Suppose that the function f is defined on an interval by the formula
f(x) = \sqrt{tan^{2}x - 1}. If f is continuous, which of the following intervals could be its domain?
(A) (\frac{3\pi}{4},\pi)

(B) (\frac{\pi}{4},\frac{\pi}{2})

(C) (\frac{\pi}{4},\frac{3\pi}{4})

(D) (-\frac{\pi}{4},0)

(E) (- \frac{3\pi}{4},- \frac{\pi}{4})

The correct answer is supposed to be B.

Homework Equations

none

The Attempt at a Solution

cos(x) can't be zero, so that rules out choices (C) and (E). sin(x) cannot be zero.

This gave me an idea about the range of possible values: (excluding x=0, of course)
tan^{2}x - 1 \geq 0

tan^{2}x \geq 1

-1 \leq tan(x) \leq 1

Mistake on the line above.
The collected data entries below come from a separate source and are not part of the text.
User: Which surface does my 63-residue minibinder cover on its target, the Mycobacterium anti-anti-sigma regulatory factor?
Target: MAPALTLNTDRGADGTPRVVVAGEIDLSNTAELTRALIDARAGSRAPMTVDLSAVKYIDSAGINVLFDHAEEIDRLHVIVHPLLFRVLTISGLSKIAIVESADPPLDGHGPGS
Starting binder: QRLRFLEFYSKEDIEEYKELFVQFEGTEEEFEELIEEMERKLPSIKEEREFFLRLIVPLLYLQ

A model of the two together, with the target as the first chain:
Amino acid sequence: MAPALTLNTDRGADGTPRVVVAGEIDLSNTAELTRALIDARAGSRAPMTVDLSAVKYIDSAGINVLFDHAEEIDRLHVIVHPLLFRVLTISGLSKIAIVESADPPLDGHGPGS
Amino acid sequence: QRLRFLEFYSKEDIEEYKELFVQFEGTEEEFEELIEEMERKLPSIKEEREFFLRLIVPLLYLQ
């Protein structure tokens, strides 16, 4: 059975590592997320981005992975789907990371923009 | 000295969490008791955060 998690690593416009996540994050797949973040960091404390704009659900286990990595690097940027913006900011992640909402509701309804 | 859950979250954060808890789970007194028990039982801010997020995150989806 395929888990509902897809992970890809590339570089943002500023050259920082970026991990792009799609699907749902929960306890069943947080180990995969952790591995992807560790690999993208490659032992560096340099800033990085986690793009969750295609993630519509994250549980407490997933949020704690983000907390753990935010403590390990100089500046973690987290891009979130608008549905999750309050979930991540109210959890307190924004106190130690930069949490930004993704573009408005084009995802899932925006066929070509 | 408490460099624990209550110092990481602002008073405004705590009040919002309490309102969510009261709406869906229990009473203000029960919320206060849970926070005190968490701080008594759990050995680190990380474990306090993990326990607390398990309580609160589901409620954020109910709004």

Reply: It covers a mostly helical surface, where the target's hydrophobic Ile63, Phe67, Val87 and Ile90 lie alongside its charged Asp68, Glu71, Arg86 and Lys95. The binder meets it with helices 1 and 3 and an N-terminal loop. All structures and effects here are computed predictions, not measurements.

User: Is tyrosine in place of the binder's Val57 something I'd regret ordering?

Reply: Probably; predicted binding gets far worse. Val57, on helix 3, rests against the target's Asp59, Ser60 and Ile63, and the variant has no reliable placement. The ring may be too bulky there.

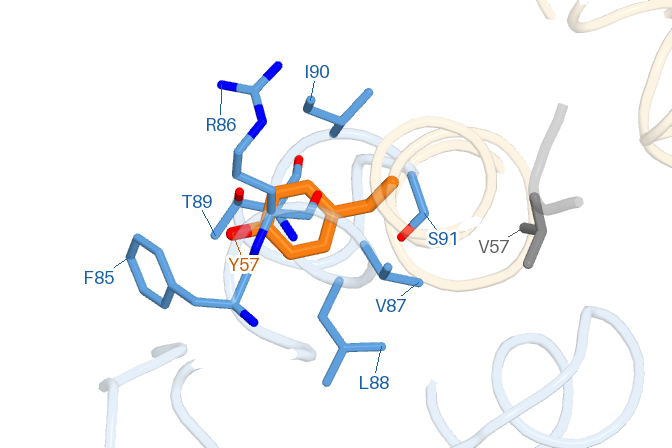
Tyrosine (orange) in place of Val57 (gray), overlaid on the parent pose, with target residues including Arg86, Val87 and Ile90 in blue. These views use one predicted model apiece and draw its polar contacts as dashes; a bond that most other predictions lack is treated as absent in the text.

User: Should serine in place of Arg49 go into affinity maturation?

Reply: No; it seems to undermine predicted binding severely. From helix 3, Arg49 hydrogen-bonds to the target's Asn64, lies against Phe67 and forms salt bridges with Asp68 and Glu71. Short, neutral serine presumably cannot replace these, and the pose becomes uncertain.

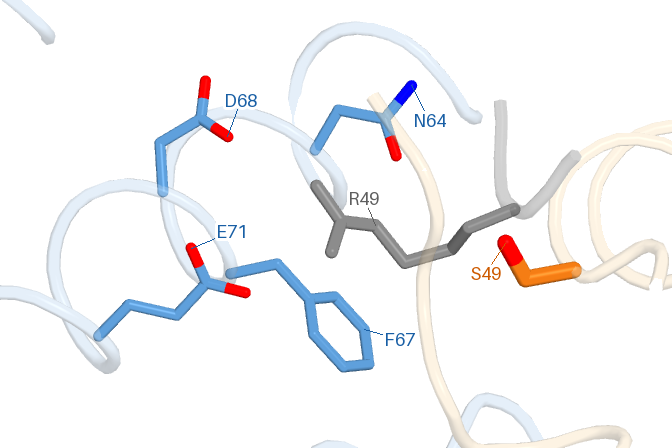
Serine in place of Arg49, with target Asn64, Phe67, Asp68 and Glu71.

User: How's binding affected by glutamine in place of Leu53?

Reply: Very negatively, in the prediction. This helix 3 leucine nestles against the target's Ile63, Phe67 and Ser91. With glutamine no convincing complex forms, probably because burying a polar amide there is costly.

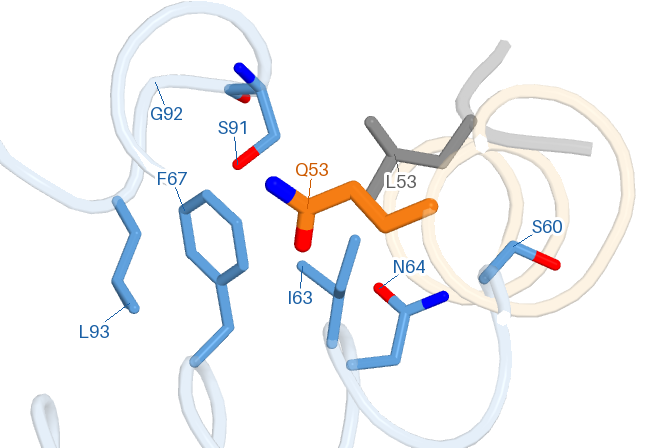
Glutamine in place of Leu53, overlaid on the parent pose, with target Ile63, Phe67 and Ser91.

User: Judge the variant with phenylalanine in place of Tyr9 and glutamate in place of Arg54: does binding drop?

If the inequality above this line were tan²(x) <= 1, then this would be correct.

For tan²(x) >= 1, you have either tan(x) >= 1 or tan(x) <= -1.

- \frac{\pi}{4} \leq x \leq \frac{\pi}{4}

I can't figure out how to eliminate choices A and D. The three remaining choices all seem to me to be correct.